Tomás Reyes armó la empresa PlazaActiva
La idea la trajo de China y ya lleva mil en todo Chile. Incluso se las han pedido desde Isla de Pascua.
Cuatro años atrás el diseñador gráfico Tomás Reyes tuvo una de esas ideas que los místicos llaman iluminación, los creyentes milagros, los científicos genialidad y los chaqueteros rajazo: en un largo viaje por China, vio que en las plazas de algunas ciudades la gente hacía ejercicio en máquinas públicas, algo que no cuadraba con la clásica imagen de un gimnasio pagado y bajo techo que se estilaba en el mundo.
«La gente ejercitaba en familia, las mamás con sus hijos y las abuelas con sus nietos. Era una curiosa forma de usar los espacios públicos con máquinas que se veían muy sencillas. Entonces me dije: esto hay que llevarlo a Chile», cuenta Reyes, hoy gerente comercial de PlazaActiva, la empresa que ha ido colonizando las ciudades de Chile con sus maquinitas de colores.

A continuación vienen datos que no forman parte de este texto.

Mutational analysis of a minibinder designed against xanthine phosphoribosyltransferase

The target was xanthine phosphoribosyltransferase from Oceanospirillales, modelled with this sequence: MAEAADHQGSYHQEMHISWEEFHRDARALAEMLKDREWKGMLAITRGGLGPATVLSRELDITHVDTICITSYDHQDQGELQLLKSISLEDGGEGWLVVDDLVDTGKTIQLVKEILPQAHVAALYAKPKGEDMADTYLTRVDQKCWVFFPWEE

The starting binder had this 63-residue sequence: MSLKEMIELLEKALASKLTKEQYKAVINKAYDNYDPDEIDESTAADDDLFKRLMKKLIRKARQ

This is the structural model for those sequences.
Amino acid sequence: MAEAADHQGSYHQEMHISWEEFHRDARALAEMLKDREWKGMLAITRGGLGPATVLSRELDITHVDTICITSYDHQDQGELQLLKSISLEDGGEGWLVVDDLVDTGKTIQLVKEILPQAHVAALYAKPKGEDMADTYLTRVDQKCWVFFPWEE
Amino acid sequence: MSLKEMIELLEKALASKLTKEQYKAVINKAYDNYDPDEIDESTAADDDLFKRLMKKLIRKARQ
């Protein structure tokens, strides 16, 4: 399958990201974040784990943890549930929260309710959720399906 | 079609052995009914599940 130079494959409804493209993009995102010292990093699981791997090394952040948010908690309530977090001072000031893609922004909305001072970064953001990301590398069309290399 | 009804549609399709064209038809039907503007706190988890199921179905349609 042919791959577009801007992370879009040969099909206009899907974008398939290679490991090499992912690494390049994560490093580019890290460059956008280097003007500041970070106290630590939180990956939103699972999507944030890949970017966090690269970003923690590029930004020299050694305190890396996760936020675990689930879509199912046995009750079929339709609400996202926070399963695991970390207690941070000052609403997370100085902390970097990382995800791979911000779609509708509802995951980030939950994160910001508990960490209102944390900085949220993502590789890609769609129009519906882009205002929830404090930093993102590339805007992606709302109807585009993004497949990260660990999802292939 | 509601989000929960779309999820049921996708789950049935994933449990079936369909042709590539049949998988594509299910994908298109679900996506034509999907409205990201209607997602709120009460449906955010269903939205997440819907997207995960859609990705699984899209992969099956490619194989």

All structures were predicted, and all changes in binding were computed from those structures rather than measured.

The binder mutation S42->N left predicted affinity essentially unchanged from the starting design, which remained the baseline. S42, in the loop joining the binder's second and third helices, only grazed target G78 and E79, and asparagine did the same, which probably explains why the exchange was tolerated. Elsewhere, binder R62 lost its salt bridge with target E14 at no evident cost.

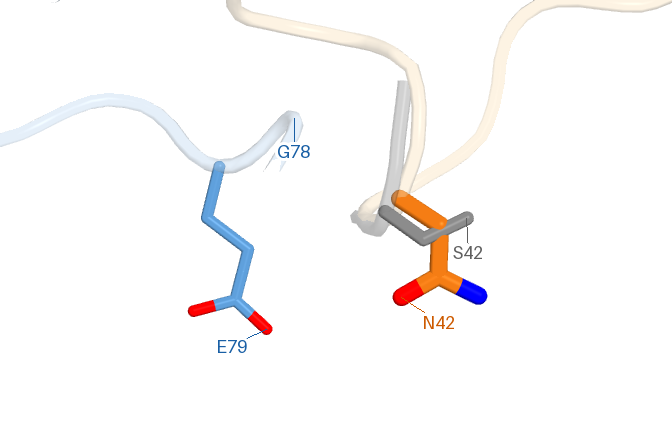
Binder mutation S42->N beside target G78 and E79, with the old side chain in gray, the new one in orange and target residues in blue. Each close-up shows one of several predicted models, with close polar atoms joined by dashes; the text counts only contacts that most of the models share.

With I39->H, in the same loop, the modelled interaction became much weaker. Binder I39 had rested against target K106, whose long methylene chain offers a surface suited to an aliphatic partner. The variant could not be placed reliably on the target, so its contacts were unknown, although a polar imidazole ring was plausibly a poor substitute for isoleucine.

Con 5 millones de inversión inicial y muy buena labia para convencer al fabricante chino de enviar los aparatos al otro lado del mundo, Reyes instaló su primer gimnasio al aire libre en la recta Las Salinas de Viña del Mar.
«Gané menos de 500 mil pesos, pero lo importante es que instalé mi primera plaza de ejercicios», dice Reyes.
De ahí en adelante la empresa no paró de colocar máquinas, al punto que hoy están en más de 70 liceos y en 40 municipalidades, con un número total que se acerca a las 1.000 unidades. Una última punta de playa podría ser Isla de Pascua, donde hay interés por instalar una «estación» de ejercicio.
«Se me acercaron funcionarios de la municipalidad que estaban muy interesados y querían información para armar un proyecto», indica Reyes.
La constante expansión de las denominadas plazas activas se debe, según Reyes, a que cubren una necesidad insatisfecha de uso de los espacios públicos y al servicio prestado por la empresa.
«Desde un comienzo no quisimos ser vendedores de máquinas, sino que entregar un servicio de gestión del espacio público. Para eso hacemos clínicas deportivas para enseñar el uso y la utilidad de las máquinas, con programas por edades para los usuarios, además de entregar servicios de mantención», indica Reyes.
«Ahora nos embarcamos en Barrio Activo, que son ciclos en que un profesor se hace cargo durante 6 meses de una plaza, con sesiones de dos y tres veces por semana. La gente se inscribe, se le hace un chequeo, se le hace un programa de ejercicio y al final del período se evalúa con lo que el municipio puede tener un índice de la rentabilidad social de sus plazas», explica Reyes.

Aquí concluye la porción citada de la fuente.